Problem:
Each entry below should be returned exactly as is, with the pictures removed.

[Dataset entries]

○ ○ ○ ○

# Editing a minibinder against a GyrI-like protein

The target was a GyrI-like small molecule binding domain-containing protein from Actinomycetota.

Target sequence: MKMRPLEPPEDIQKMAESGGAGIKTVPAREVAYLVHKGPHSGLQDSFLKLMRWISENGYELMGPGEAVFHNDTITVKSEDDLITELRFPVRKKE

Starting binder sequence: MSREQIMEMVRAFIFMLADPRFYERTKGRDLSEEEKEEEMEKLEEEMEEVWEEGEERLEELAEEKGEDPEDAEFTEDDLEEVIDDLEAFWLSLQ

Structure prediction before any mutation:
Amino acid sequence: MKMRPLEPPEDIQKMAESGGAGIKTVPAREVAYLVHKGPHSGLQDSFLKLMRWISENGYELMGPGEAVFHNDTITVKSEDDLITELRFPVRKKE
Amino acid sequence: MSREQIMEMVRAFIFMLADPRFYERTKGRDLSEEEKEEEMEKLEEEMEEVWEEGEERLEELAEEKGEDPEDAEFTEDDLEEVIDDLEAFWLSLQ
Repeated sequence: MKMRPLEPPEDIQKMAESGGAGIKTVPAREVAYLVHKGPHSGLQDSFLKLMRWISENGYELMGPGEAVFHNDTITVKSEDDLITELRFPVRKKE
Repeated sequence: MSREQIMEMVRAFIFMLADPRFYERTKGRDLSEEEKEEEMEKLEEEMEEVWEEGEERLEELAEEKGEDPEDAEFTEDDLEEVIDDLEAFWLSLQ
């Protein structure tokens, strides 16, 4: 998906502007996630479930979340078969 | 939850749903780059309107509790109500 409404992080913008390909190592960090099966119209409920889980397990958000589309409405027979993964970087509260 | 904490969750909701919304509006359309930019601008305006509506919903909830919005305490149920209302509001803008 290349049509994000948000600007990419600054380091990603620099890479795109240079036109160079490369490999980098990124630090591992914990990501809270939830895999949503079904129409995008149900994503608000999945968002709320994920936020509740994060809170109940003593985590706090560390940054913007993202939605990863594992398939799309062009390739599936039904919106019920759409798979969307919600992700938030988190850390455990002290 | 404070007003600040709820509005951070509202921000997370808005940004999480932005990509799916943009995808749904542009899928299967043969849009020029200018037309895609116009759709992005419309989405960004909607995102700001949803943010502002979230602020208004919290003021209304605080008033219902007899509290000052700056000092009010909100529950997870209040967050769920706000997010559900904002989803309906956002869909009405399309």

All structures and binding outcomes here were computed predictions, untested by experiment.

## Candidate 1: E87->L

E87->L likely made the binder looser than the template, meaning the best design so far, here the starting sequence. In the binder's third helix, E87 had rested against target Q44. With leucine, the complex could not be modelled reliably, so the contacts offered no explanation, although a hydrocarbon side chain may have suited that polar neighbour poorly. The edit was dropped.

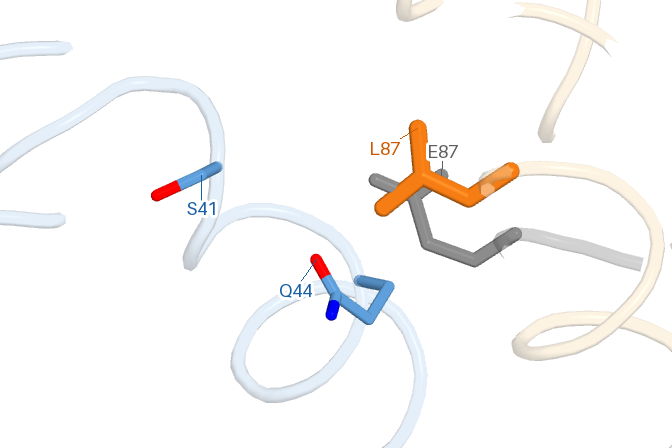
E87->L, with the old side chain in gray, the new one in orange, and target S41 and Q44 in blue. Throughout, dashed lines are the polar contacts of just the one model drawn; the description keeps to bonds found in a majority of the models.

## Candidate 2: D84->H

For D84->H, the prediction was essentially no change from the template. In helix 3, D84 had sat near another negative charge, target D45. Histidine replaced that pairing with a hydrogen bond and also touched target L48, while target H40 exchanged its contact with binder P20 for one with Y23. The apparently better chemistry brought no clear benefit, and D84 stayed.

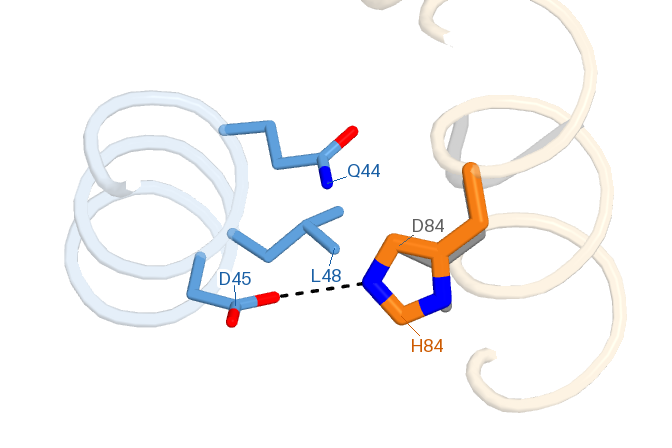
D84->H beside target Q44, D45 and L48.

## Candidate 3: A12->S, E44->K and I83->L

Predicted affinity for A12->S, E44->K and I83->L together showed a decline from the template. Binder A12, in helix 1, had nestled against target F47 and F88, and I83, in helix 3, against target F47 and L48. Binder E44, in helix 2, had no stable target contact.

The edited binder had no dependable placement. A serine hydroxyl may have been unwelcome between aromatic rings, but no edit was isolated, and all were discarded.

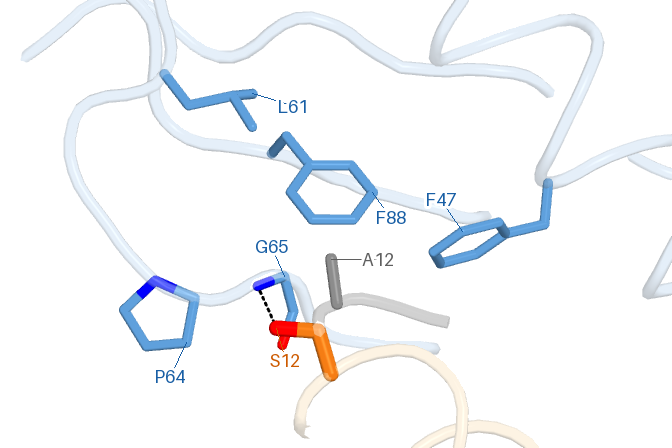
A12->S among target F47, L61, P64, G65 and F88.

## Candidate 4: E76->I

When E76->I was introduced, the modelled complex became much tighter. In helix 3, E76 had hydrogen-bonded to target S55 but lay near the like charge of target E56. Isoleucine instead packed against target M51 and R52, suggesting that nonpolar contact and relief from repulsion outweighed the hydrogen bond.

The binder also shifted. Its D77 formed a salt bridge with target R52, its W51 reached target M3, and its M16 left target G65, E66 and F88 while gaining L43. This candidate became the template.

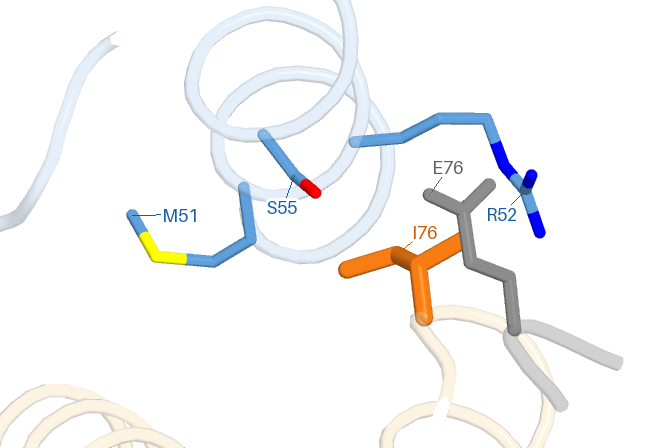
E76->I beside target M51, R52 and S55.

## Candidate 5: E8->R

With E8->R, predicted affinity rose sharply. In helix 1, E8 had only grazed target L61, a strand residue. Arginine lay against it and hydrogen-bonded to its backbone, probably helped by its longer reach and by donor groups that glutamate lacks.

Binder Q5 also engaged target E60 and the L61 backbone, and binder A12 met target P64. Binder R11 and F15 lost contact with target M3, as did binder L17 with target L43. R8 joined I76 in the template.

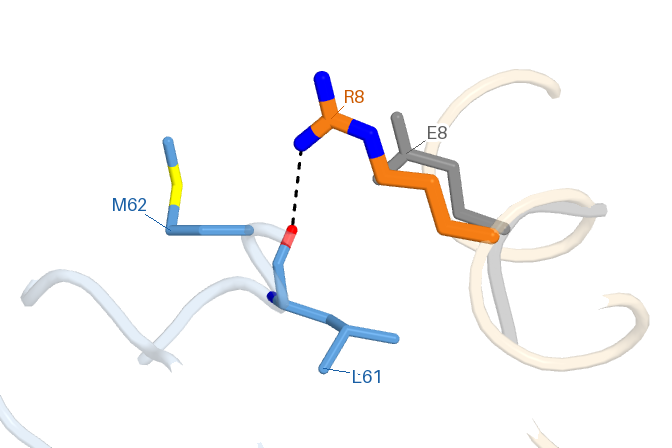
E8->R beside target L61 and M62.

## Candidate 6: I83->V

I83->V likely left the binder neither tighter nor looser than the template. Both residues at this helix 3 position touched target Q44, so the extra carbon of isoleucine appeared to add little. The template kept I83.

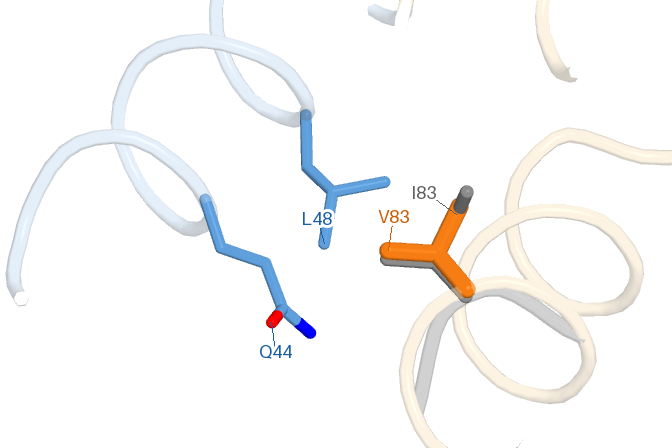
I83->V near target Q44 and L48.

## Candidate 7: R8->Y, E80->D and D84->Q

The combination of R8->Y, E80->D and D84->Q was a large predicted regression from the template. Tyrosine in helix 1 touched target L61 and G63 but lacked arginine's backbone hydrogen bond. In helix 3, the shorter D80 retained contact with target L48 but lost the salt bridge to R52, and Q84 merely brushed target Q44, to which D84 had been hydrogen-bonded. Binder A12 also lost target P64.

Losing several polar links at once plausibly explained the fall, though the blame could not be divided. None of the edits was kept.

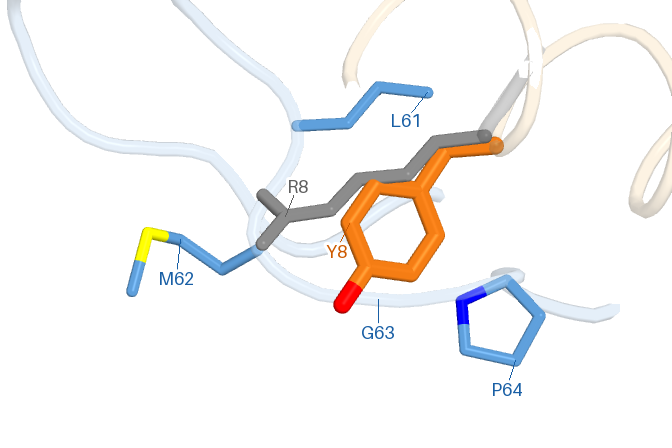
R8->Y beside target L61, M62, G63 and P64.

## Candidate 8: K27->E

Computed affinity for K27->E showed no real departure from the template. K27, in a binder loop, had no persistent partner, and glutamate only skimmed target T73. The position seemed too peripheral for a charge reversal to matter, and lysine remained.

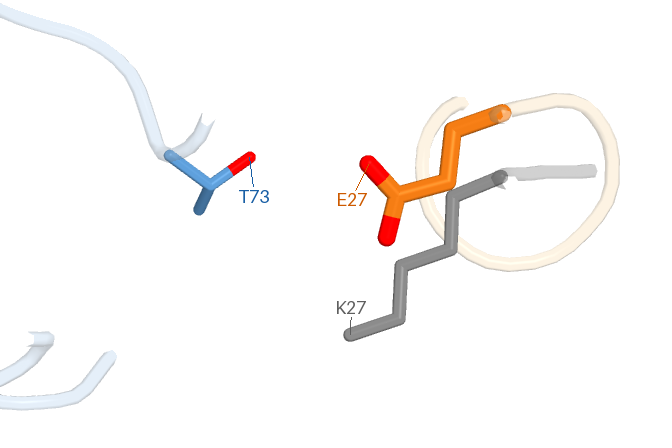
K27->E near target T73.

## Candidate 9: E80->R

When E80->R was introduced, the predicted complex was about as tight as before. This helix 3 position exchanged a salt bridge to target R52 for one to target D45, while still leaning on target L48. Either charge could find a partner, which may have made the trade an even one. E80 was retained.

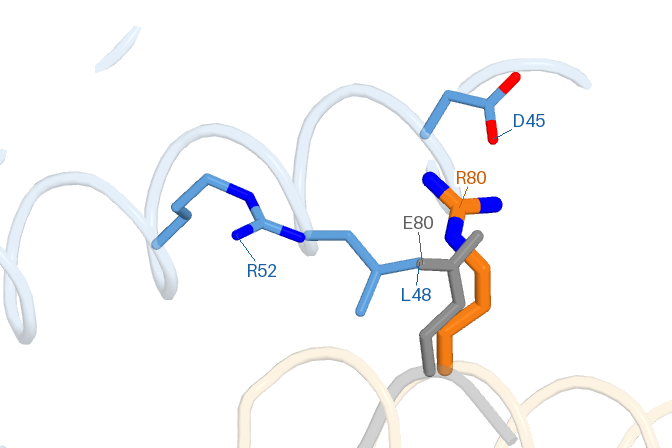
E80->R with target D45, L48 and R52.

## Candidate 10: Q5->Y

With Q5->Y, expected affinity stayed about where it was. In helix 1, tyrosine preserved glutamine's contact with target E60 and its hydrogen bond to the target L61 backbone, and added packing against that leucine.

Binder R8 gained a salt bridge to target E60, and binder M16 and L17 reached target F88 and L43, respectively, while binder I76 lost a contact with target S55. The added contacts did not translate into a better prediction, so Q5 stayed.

○ ○ ○ ○

Solution below:
# Editing a minibinder against a GyrI-like protein

The target was a GyrI-like small molecule binding domain-containing protein from Actinomycetota.

Target sequence: MKMRPLEPPEDIQKMAESGGAGIKTVPAREVAYLVHKGPHSGLQDSFLKLMRWISENGYELMGPGEAVFHNDTITVKSEDDLITELRFPVRKKE

Starting binder sequence: MSREQIMEMVRAFIFMLADPRFYERTKGRDLSEEEKEEEMEKLEEEMEEVWEEGEERLEELAEEKGEDPEDAEFTEDDLEEVIDDLEAFWLSLQ

Structure prediction before any mutation:
Amino acid sequence: MKMRPLEPPEDIQKMAESGGAGIKTVPAREVAYLVHKGPHSGLQDSFLKLMRWISENGYELMGPGEAVFHNDTITVKSEDDLITELRFPVRKKE
Amino acid sequence: MSREQIMEMVRAFIFMLADPRFYERTKGRDLSEEEKEEEMEKLEEEMEEVWEEGEERLEELAEEKGEDPEDAEFTEDDLEEVIDDLEAFWLSLQ
Repeated sequence: MKMRPLEPPEDIQKMAESGGAGIKTVPAREVAYLVHKGPHSGLQDSFLKLMRWISENGYELMGPGEAVFHNDTITVKSEDDLITELRFPVRKKE
Repeated sequence: MSREQIMEMVRAFIFMLADPRFYERTKGRDLSEEEKEEEMEKLEEEMEEVWEEGEERLEELAEEKGEDPEDAEFTEDDLEEVIDDLEAFWLSLQ
């Protein structure tokens, strides 16, 4: 998906502007996630479930979340078969 | 939850749903780059309107509790109500 409404992080913008390909190592960090099966119209409920889980397990958000589309409405027979993964970087509260 | 904490969750909701919304509006359309930019601008305006509506919903909830919005305490149920209302509001803008 290349049509994000948000600007990419600054380091990603620099890479795109240079036109160079490369490999980098990124630090591992914990990501809270939830895999949503079904129409995008149900994503608000999945968002709320994920936020509740994060809170109940003593985590706090560390940054913007993202939605990863594992398939799309062009390739599936039904919106019920759409798979969307919600992700938030988190850390455990002290 | 404070007003600040709820509005951070509202921000997370808005940004999480932005990509799916943009995808749904542009899928299967043969849009020029200018037309895609116009759709992005419309989405960004909607995102700001949803943010502002979230602020208004919290003021209304605080008033219902007899509290000052700056000092009010909100529950997870209040967050769920706000997010559900904002989803309906956002869909009405399309």

All structures and binding outcomes here were computed predictions, untested by experiment.

## Candidate 1: E87->L

E87->L likely made the binder looser than the template, meaning the best design so far, here the starting sequence. In the binder's third helix, E87 had rested against target Q44. With leucine, the complex could not be modelled reliably, so the contacts offered no explanation, although a hydrocarbon side chain may have suited that polar neighbour poorly. The edit was dropped.

E87->L, with the old side chain in gray, the new one in orange, and target S41 and Q44 in blue. Throughout, dashed lines are the polar contacts of just the one model drawn; the description keeps to bonds found in a majority of the models.

## Candidate 2: D84->H

For D84->H, the prediction was essentially no change from the template. In helix 3, D84 had sat near another negative charge, target D45. Histidine replaced that pairing with a hydrogen bond and also touched target L48, while target H40 exchanged its contact with binder P20 for one with Y23. The apparently better chemistry brought no clear benefit, and D84 stayed.

D84->H beside target Q44, D45 and L48.

## Candidate 3: A12->S, E44->K and I83->L

Predicted affinity for A12->S, E44->K and I83->L together showed a decline from the template. Binder A12, in helix 1, had nestled against target F47 and F88, and I83, in helix 3, against target F47 and L48. Binder E44, in helix 2, had no stable target contact.

The edited binder had no dependable placement. A serine hydroxyl may have been unwelcome between aromatic rings, but no edit was isolated, and all were discarded.

A12->S among target F47, L61, P64, G65 and F88.

## Candidate 4: E76->I

When E76->I was introduced, the modelled complex became much tighter. In helix 3, E76 had hydrogen-bonded to target S55 but lay near the like charge of target E56. Isoleucine instead packed against target M51 and R52, suggesting that nonpolar contact and relief from repulsion outweighed the hydrogen bond.

The binder also shifted. Its D77 formed a salt bridge with target R52, its W51 reached target M3, and its M16 left target G65, E66 and F88 while gaining L43. This candidate became the template.

E76->I beside target M51, R52 and S55.

## Candidate 5: E8->R

With E8->R, predicted affinity rose sharply. In helix 1, E8 had only grazed target L61, a strand residue. Arginine lay against it and hydrogen-bonded to its backbone, probably helped by its longer reach and by donor groups that glutamate lacks.

Binder Q5 also engaged target E60 and the L61 backbone, and binder A12 met target P64. Binder R11 and F15 lost contact with target M3, as did binder L17 with target L43. R8 joined I76 in the template.

E8->R beside target L61 and M62.

## Candidate 6: I83->V

I83->V likely left the binder neither tighter nor looser than the template. Both residues at this helix 3 position touched target Q44, so the extra carbon of isoleucine appeared to add little. The template kept I83.

I83->V near target Q44 and L48.

## Candidate 7: R8->Y, E80->D and D84->Q

The combination of R8->Y, E80->D and D84->Q was a large predicted regression from the template. Tyrosine in helix 1 touched target L61 and G63 but lacked arginine's backbone hydrogen bond. In helix 3, the shorter D80 retained contact with target L48 but lost the salt bridge to R52, and Q84 merely brushed target Q44, to which D84 had been hydrogen-bonded. Binder A12 also lost target P64.

Losing several polar links at once plausibly explained the fall, though the blame could not be divided. None of the edits was kept.

R8->Y beside target L61, M62, G63 and P64.

## Candidate 8: K27->E

Computed affinity for K27->E showed no real departure from the template. K27, in a binder loop, had no persistent partner, and glutamate only skimmed target T73. The position seemed too peripheral for a charge reversal to matter, and lysine remained.

K27->E near target T73.

## Candidate 9: E80->R

When E80->R was introduced, the predicted complex was about as tight as before. This helix 3 position exchanged a salt bridge to target R52 for one to target D45, while still leaning on target L48. Either charge could find a partner, which may have made the trade an even one. E80 was retained.

E80->R with target D45, L48 and R52.

## Candidate 10: Q5->Y

With Q5->Y, expected affinity stayed about where it was. In helix 1, tyrosine preserved glutamine's contact with target E60 and its hydrogen bond to the target L61 backbone, and added packing against that leucine.

Binder R8 gained a salt bridge to target E60, and binder M16 and L17 reached target F88 and L43, respectively, while binder I76 lost a contact with target S55. The added contacts did not translate into a better prediction, so Q5 stayed.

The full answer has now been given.